Nascido em Sobral em 1928, Barretão mudou-se para o Rio de Janeiro na juventude, tendo iniciado o seu percurso no fotojornalismo em publicações de referência como a revista O Cruzeiro. Foi pioneiro e uma das forças motrizes do movimento do Cinema Novo nos anos 1960, deixando a sua marca indelével na direção de fotografia de obras-primas fundamentais como “Vidas secas” (1963), de Nelson Pereira dos Santos (1928-2018), e “Terra em transe” (1967), de Glauber Rocha (1939-1981).

Uma vida dedicada à sétima arte e o império da LC Barreto
Apesar do brilhantismo atrás da objetiva, foi na produção que o seu nome se consagrou definitivamente na história do audiovisual. Em maio de 1963, fundou a produtora L.C. Barreto Produções Cinematográficas, dando vida a mais de 80 produções ao longo de seis décadas de atividade.
Entre o vasto currículo destaca-se o colossal sucesso de bilheteira “Dona Flor e os seus dois maridos” (1976), realizado pelo seu filho mais velho, Bruno Barreto (71), e adaptado da obra de Jorge Amado (1912-2001) — um filme que atraiu quase 11 milhões de espectadores às salas de cinema do país. A produtora familiar esteve também por trás de marcos como “O quatrilho” (1995) e “O que é isso, companheiro?” (1997), ambos distinguidos com nomeações para os Óscares na categoria de melhor filme estrangeiro.

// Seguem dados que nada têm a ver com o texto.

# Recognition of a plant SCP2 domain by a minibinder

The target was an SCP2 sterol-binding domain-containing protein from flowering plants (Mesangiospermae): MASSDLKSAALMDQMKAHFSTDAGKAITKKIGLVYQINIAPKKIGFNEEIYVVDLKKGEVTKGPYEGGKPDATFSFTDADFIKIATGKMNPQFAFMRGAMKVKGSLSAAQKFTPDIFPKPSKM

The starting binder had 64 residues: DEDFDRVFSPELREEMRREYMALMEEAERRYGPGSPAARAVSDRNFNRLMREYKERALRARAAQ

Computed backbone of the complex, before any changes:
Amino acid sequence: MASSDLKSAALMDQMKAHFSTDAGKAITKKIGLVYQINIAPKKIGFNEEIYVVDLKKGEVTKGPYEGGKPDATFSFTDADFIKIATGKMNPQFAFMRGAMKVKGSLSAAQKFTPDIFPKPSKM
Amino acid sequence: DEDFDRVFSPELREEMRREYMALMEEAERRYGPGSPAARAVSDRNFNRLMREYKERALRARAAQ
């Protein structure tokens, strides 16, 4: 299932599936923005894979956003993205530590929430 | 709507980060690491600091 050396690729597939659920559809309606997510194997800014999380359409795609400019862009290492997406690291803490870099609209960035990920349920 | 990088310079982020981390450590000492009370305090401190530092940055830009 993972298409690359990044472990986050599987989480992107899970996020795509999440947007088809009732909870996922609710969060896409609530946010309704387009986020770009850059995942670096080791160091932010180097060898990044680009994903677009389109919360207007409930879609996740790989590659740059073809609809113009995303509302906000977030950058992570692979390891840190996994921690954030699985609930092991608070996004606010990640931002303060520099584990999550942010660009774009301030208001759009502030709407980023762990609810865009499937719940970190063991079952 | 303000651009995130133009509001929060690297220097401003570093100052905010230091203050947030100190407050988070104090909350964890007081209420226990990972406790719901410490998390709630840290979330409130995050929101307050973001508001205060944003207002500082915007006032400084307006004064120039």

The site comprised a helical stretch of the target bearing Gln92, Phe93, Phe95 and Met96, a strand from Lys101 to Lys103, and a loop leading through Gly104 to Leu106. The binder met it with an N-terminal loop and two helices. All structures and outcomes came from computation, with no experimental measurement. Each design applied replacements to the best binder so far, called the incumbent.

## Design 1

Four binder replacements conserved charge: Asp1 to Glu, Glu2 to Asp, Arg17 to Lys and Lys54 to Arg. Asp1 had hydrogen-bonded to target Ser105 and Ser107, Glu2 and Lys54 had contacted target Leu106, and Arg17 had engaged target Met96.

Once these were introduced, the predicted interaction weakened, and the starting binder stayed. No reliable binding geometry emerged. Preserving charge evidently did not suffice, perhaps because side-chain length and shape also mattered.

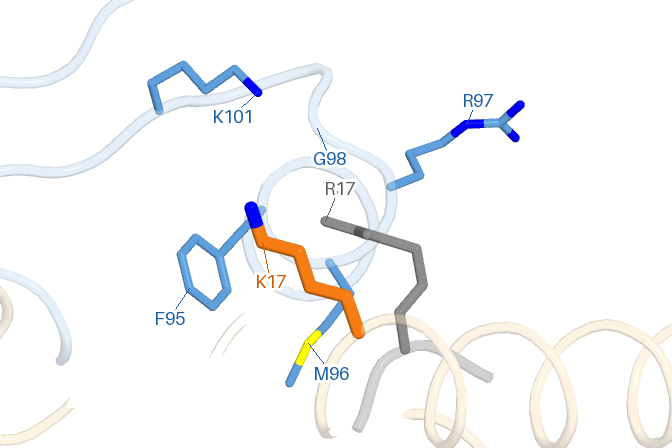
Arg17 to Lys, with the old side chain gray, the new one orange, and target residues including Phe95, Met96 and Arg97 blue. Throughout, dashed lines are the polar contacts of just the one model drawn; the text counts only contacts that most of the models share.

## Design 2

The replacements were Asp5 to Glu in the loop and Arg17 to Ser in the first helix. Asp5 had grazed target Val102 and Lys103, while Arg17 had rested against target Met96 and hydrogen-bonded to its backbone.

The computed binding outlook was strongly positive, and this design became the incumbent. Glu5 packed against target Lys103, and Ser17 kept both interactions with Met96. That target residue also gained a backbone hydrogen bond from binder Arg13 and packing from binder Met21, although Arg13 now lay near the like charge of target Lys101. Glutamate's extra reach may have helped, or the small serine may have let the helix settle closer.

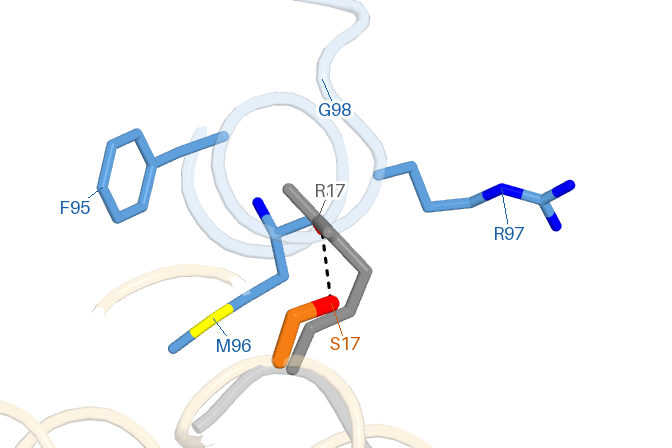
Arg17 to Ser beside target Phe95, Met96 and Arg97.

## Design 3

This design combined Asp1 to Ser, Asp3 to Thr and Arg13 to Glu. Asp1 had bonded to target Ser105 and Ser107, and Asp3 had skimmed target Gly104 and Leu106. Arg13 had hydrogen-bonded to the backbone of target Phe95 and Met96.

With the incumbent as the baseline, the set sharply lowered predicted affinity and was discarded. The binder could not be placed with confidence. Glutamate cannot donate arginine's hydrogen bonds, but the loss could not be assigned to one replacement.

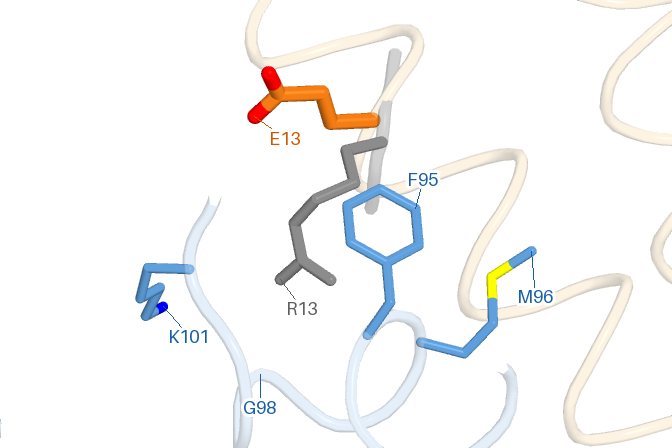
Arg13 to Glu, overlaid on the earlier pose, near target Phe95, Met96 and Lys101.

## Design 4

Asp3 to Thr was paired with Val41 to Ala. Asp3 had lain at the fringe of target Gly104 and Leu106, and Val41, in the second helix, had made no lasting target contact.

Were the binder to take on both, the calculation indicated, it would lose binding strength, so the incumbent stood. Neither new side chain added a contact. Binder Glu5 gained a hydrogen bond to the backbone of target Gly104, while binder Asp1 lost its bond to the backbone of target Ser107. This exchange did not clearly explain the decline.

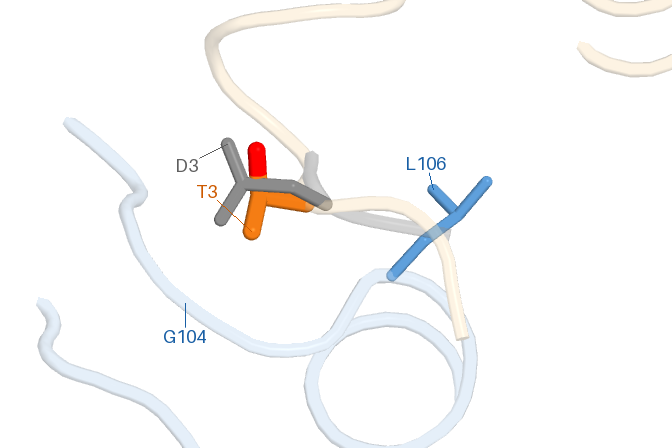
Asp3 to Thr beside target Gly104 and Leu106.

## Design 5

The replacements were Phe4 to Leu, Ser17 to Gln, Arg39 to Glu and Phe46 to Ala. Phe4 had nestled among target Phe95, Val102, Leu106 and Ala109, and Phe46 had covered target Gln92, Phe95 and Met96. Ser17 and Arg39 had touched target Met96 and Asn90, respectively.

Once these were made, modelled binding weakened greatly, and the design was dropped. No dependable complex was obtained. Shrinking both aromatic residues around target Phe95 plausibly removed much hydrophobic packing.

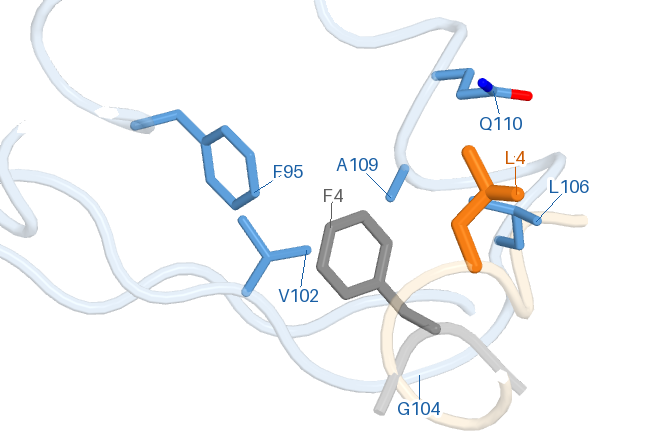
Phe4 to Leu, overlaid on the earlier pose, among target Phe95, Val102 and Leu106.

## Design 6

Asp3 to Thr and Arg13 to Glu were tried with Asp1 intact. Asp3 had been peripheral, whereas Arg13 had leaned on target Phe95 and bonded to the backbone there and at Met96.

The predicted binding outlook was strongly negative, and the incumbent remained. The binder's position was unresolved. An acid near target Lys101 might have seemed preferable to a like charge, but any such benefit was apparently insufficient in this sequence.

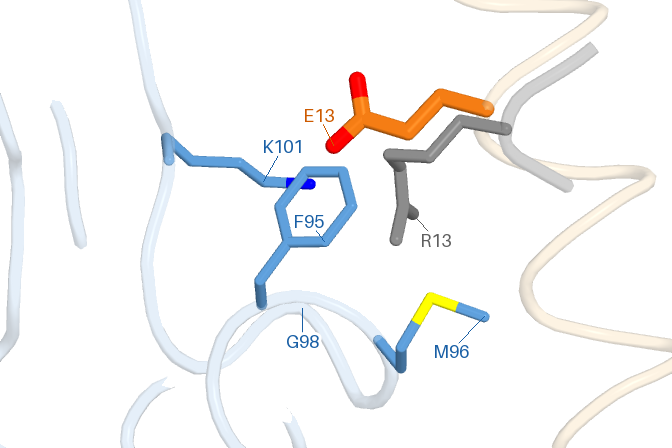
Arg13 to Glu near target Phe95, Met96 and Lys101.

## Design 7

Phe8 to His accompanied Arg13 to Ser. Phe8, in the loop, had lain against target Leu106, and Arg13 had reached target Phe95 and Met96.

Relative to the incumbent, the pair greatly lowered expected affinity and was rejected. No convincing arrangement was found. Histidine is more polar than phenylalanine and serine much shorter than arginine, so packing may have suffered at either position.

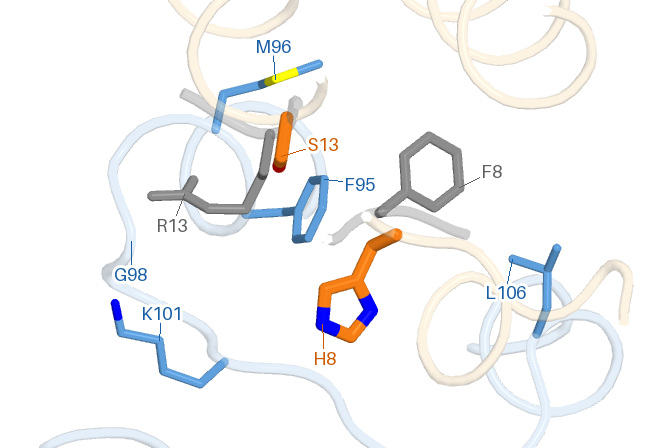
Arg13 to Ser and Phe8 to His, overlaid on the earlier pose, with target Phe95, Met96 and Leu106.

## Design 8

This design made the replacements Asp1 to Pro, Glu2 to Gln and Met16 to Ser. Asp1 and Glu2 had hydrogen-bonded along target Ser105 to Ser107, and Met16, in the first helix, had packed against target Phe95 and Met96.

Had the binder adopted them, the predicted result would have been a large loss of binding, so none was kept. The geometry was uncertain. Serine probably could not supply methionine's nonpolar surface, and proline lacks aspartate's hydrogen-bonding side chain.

A par do percurso profissional, a sua vida pessoal esteve umbilicalmente ligada à companheira de sempre, Lucy Barreto (93), com quem era casado desde 1954, formando um dos casais mais lendários da produção cinematográfica nacional. O legado familiar estendeu-se aos filhos Bruno e Paula, bem como a vários dos netos, que continuaram a perpetuar a tradição na indústria do cinema.